_Work item_
Go through the data and copy each line where the string "makes" appears.

_Material provided_
* * * * *
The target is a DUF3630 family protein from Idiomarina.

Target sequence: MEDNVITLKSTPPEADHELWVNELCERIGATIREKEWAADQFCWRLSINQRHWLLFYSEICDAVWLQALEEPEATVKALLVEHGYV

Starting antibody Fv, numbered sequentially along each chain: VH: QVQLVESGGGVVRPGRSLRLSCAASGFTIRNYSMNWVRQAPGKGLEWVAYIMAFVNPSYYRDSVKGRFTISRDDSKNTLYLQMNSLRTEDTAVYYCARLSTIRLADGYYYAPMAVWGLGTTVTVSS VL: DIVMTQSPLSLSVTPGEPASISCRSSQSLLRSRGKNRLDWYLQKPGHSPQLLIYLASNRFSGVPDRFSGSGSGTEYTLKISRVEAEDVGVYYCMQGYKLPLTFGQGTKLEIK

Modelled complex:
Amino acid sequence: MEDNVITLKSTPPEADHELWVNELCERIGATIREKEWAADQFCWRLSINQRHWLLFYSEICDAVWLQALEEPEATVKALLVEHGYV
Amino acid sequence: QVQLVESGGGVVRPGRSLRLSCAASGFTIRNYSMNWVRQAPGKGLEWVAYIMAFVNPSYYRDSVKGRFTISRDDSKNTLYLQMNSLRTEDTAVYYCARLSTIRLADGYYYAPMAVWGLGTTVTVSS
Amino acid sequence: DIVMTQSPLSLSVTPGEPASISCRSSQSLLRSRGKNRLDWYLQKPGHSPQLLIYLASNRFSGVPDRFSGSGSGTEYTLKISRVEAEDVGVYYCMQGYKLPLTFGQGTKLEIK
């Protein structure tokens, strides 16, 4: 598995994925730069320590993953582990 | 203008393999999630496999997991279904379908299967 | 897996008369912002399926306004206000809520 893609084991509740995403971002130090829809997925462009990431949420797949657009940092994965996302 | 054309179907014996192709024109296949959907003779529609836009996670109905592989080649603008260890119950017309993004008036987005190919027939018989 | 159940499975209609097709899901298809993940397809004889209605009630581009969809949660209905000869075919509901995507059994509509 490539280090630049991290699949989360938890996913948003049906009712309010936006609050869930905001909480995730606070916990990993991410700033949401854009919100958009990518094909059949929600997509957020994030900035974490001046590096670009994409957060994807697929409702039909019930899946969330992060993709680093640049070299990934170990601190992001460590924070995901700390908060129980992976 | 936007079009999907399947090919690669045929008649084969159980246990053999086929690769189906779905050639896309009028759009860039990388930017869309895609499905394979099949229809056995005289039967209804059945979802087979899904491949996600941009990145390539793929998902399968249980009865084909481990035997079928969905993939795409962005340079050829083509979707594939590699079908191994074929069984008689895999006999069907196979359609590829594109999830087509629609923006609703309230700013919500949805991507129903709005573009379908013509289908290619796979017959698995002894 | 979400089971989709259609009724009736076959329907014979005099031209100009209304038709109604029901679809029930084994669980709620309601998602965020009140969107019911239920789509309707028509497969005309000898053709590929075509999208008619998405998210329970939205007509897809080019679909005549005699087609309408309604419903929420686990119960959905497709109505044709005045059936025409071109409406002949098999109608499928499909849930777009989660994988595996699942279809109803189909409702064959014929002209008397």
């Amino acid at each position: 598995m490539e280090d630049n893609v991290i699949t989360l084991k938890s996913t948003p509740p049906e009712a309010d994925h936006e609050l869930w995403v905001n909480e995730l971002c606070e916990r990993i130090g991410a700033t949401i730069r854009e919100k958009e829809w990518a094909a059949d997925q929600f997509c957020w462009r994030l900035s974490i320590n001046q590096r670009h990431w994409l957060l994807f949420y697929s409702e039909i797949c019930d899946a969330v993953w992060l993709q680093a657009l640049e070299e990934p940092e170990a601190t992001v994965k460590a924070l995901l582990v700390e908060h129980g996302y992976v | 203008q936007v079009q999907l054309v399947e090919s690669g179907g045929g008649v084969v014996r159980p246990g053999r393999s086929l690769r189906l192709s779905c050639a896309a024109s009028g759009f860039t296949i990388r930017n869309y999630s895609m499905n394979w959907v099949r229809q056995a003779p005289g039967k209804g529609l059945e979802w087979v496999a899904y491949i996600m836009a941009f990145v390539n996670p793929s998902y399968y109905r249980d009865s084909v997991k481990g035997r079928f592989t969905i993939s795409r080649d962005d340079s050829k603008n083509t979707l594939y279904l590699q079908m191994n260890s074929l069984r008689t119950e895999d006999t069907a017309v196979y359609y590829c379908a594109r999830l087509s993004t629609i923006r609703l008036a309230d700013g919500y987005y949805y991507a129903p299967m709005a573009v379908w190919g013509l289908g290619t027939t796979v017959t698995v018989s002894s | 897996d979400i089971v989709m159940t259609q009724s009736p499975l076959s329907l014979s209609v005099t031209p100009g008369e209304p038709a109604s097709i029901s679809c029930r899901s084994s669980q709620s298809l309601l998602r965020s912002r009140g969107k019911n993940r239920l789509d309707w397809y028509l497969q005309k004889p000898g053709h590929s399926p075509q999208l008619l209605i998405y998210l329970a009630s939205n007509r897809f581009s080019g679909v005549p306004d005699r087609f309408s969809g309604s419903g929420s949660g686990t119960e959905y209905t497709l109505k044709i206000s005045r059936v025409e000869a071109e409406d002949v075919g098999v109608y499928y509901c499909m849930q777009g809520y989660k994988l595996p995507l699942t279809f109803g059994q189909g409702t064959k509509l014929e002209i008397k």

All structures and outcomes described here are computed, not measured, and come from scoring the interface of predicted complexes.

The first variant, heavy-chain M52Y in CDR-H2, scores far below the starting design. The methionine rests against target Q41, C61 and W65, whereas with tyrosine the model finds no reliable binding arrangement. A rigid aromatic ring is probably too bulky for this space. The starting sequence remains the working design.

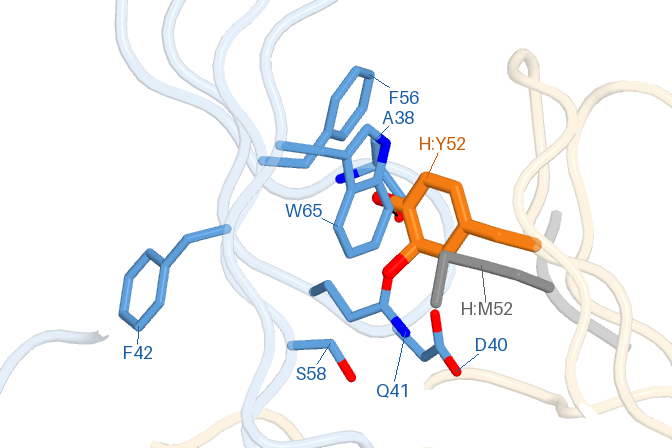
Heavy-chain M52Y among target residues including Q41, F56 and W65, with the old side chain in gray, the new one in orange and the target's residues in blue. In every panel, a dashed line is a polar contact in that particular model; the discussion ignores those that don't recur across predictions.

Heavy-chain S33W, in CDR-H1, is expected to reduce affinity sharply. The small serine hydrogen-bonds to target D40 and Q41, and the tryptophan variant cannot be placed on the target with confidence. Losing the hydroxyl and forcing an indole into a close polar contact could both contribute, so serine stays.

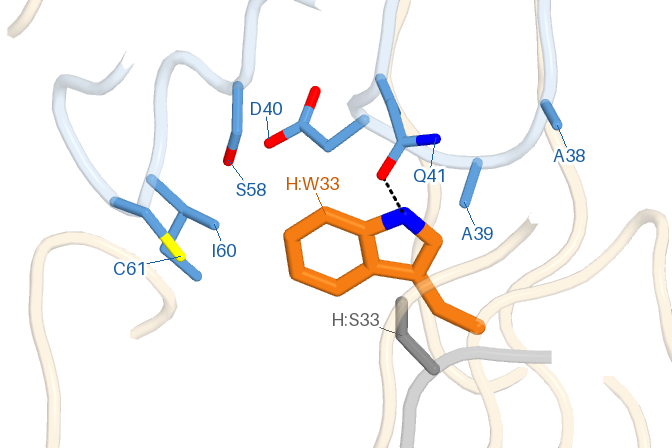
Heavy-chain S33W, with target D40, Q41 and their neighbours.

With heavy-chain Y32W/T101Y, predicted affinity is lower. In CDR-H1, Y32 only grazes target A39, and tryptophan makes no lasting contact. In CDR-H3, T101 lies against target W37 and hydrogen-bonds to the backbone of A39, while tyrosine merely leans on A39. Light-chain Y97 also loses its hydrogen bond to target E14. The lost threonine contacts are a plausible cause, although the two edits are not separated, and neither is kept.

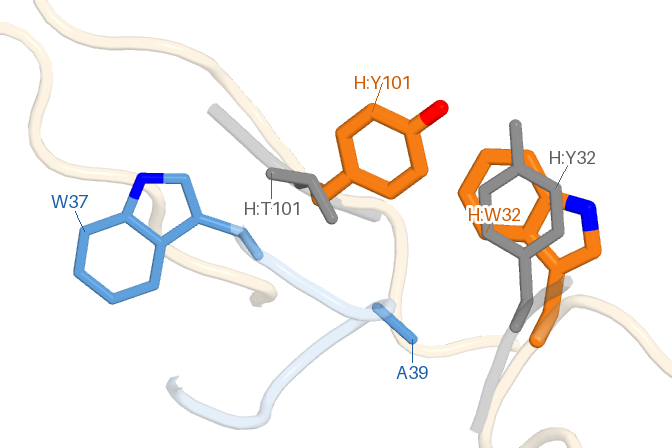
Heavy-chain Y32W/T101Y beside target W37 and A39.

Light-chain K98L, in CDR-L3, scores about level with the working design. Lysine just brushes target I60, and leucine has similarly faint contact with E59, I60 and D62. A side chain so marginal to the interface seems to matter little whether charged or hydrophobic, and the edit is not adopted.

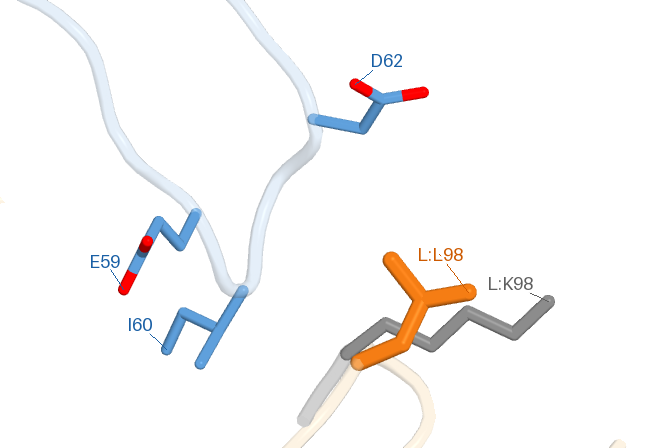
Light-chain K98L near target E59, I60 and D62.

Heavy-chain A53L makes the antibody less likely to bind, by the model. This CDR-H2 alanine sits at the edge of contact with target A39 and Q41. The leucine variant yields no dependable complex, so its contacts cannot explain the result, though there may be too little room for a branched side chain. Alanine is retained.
* * * * *
_Response_
With heavy-chain Y32W/T101Y, predicted affinity is lower. In CDR-H1, Y32 only grazes target A39, and tryptophan makes no lasting contact. In CDR-H3, T101 lies against target W37 and hydrogen-bonds to the backbone of A39, while tyrosine merely leans on A39. Light-chain Y97 also loses its hydrogen bond to target E14. The lost threonine contacts are a plausible cause, although the two edits are not separated, and neither is kept.
Heavy-chain A53L makes the antibody less likely to bind, by the model. This CDR-H2 alanine sits at the edge of contact with target A39 and Q41. The leucine variant yields no dependable complex, so its contacts cannot explain the result, though there may be too little room for a branched side chain. Alanine is retained.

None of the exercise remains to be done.